In the same interview, Greenspan said, “You’re seeing it pretty much throughout the world. It’s only a matter of time before it’s more in the United States.” In this context, he was referring to negative interest rates across the globe. More than $16 trillion bonds around the globe have a negative yield. In recent tweets, President Trump said that the Fed should reduce interest rates.

In another interview to CNBC on Thursday, Société Générale‘s Philippe Heim said, “As a continuation of this dovish monetary policy … mechanically, this will put pressure above the net interest margin, above of the profits that we make from deposits.” Interest rates impact financial stocks’ profitability. Heim expects interest rates to stay low long term across the globe.
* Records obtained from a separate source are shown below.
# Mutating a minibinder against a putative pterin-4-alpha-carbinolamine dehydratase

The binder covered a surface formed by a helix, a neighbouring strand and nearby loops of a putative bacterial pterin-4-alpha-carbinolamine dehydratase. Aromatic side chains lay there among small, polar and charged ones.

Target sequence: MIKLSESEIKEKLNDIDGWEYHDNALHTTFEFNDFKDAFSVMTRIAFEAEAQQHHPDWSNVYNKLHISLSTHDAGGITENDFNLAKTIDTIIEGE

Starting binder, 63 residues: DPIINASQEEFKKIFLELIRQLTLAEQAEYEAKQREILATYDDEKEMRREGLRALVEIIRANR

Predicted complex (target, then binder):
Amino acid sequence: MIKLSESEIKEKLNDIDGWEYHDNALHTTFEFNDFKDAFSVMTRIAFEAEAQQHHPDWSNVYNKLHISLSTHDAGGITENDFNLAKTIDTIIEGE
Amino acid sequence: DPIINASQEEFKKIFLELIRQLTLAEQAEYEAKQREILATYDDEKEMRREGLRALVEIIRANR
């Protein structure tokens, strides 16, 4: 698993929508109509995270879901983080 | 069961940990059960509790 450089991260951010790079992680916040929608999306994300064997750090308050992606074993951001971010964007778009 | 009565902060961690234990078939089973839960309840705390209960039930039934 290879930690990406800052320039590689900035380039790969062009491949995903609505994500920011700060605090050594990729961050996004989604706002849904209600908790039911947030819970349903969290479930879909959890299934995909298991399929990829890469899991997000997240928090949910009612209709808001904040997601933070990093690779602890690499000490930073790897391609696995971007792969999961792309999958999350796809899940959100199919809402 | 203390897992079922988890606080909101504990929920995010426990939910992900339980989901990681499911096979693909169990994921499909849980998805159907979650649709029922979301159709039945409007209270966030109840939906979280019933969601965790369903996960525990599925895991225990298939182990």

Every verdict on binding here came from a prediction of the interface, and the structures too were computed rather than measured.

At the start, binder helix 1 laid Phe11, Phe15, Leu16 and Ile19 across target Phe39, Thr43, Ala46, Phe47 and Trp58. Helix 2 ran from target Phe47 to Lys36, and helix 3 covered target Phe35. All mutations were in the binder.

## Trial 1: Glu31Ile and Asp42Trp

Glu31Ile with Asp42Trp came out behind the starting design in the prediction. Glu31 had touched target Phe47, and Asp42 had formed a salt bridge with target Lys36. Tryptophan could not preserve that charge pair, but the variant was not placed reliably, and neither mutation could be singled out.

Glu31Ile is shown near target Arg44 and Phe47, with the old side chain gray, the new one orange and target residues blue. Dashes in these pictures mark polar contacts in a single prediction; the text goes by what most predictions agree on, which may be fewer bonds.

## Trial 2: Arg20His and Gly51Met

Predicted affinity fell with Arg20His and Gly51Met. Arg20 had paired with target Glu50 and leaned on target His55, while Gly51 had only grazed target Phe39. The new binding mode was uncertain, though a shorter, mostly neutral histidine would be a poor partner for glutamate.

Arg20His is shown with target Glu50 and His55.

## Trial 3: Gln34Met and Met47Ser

The trend in interest rates could have a delayed impact on the bank’s net interest margin. After the Fed moved to ZIRP from late 2008 until 2015, among sector-specific SPDR ETFs, the Financial Select Sector SPDR Fund (XLF) rose 88.2%. Since late 2015 when the Fed started to increase interest rates until July 31, XLF has risen 46%.
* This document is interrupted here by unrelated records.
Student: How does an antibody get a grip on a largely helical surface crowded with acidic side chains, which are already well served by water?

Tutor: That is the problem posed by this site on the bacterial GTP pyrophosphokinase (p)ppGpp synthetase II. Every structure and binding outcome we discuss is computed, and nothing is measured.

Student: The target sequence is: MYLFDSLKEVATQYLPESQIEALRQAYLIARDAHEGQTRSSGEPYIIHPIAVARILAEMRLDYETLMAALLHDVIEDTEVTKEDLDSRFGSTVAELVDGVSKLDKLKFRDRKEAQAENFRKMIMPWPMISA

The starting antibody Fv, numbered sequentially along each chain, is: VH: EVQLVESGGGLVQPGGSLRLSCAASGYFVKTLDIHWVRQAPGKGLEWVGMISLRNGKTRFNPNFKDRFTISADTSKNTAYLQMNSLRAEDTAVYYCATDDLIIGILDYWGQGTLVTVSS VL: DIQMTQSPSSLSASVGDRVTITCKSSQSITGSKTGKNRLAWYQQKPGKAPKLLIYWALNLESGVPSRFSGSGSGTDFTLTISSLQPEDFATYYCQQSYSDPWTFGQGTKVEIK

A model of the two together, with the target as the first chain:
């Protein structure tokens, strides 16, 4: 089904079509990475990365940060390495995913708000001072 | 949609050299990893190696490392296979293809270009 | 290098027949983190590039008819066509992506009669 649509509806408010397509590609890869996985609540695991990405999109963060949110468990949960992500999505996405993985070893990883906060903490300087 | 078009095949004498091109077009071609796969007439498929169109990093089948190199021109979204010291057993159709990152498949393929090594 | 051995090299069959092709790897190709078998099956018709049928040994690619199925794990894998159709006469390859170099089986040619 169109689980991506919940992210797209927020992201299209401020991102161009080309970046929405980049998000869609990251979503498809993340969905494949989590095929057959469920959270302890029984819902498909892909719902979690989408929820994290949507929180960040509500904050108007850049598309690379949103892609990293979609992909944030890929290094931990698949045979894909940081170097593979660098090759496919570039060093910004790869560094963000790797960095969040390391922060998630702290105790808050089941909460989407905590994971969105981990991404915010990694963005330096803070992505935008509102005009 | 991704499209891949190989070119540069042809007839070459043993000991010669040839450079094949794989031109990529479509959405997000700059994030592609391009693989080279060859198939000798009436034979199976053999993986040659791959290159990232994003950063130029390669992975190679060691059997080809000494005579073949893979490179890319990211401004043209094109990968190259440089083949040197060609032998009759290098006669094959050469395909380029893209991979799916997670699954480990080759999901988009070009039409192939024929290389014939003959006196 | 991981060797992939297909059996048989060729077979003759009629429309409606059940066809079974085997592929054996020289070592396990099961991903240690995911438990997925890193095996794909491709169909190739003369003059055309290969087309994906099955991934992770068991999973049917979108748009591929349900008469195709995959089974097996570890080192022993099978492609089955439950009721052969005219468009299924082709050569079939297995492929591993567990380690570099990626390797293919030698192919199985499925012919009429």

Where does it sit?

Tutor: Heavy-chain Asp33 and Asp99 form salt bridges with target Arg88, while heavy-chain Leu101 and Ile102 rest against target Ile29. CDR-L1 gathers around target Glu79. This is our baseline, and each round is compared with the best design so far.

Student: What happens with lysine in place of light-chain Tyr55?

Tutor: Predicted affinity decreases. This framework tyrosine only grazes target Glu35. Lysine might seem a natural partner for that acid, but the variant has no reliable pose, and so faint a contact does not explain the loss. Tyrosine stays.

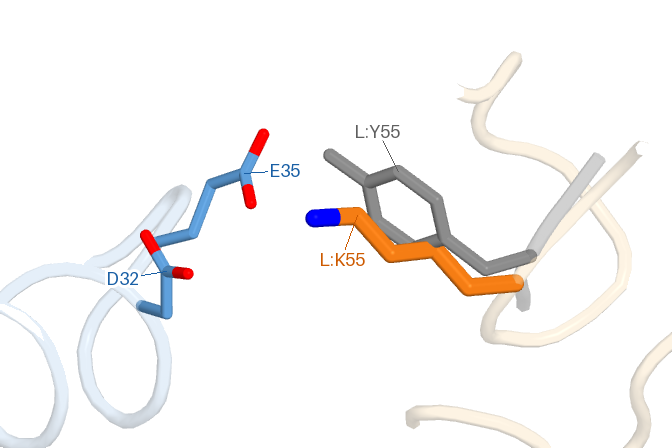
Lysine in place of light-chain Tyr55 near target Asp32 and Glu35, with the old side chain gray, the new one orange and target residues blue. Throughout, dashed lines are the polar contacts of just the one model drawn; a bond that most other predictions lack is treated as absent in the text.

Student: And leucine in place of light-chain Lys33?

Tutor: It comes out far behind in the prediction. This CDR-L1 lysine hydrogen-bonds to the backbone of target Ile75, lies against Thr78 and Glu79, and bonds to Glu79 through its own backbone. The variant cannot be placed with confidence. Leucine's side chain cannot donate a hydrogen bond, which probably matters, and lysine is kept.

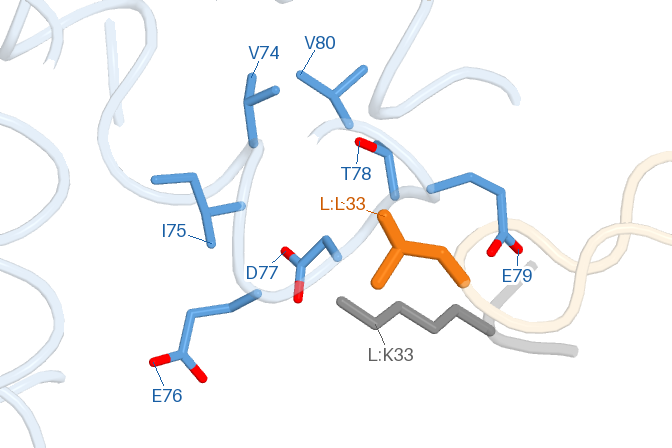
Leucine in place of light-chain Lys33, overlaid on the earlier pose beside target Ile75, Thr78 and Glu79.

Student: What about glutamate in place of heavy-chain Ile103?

For the September 18 meeting, CME’s FedWatch tool suggests a 95% chance of a quarter percent reduction in the interest rates. However, there’s a 5% chance that the Fed will surprise with a 50 basis point reduction in the interest rates. At the current pace, in the next seven FOMC meetings, the interest rate might move back near zero like it was before December 2015. According to Greenspan, the falling yield implies an aging population. A shrinking working-age population could be a fundamental source for negative interest rates.

Stocks to consider

In a low-interest-rate environment, the utility sector might be a good choice. The utility sector offers regular income in the form of steady dividends. The Utilities Select Sector SPDR Fund has a nearly 3% dividend yield. Technology stocks might be a better choice. So far, the Nasdaq 100 (QQQ) has outperformed the S&P 500 Index by four percentage points this year. Recently, Goldman Sachs said that Amazon (AMZN), Microsoft (MSFT), and Apple (AAPL) might be a better pick amid economic uncertainty. Microsoft and Apple also offer a dividend yield of 1.3% and 1.5%, respectively.

Greenspan’s view on gold

Greenspan thinks that gold prices above $1,500 per ounce suggest that people are looking for investments with value for at least the next 30 years. As we discussed earlier, if the US enters the negative interest rates club in the future, gold might be a good investment now. President Trump’s trade war has helped gold’s rise since 2018. In August, gold prices were active amid the equity meltdown. Experts think that with more quantitative easing in the US, gold prices could easily reach $2,000.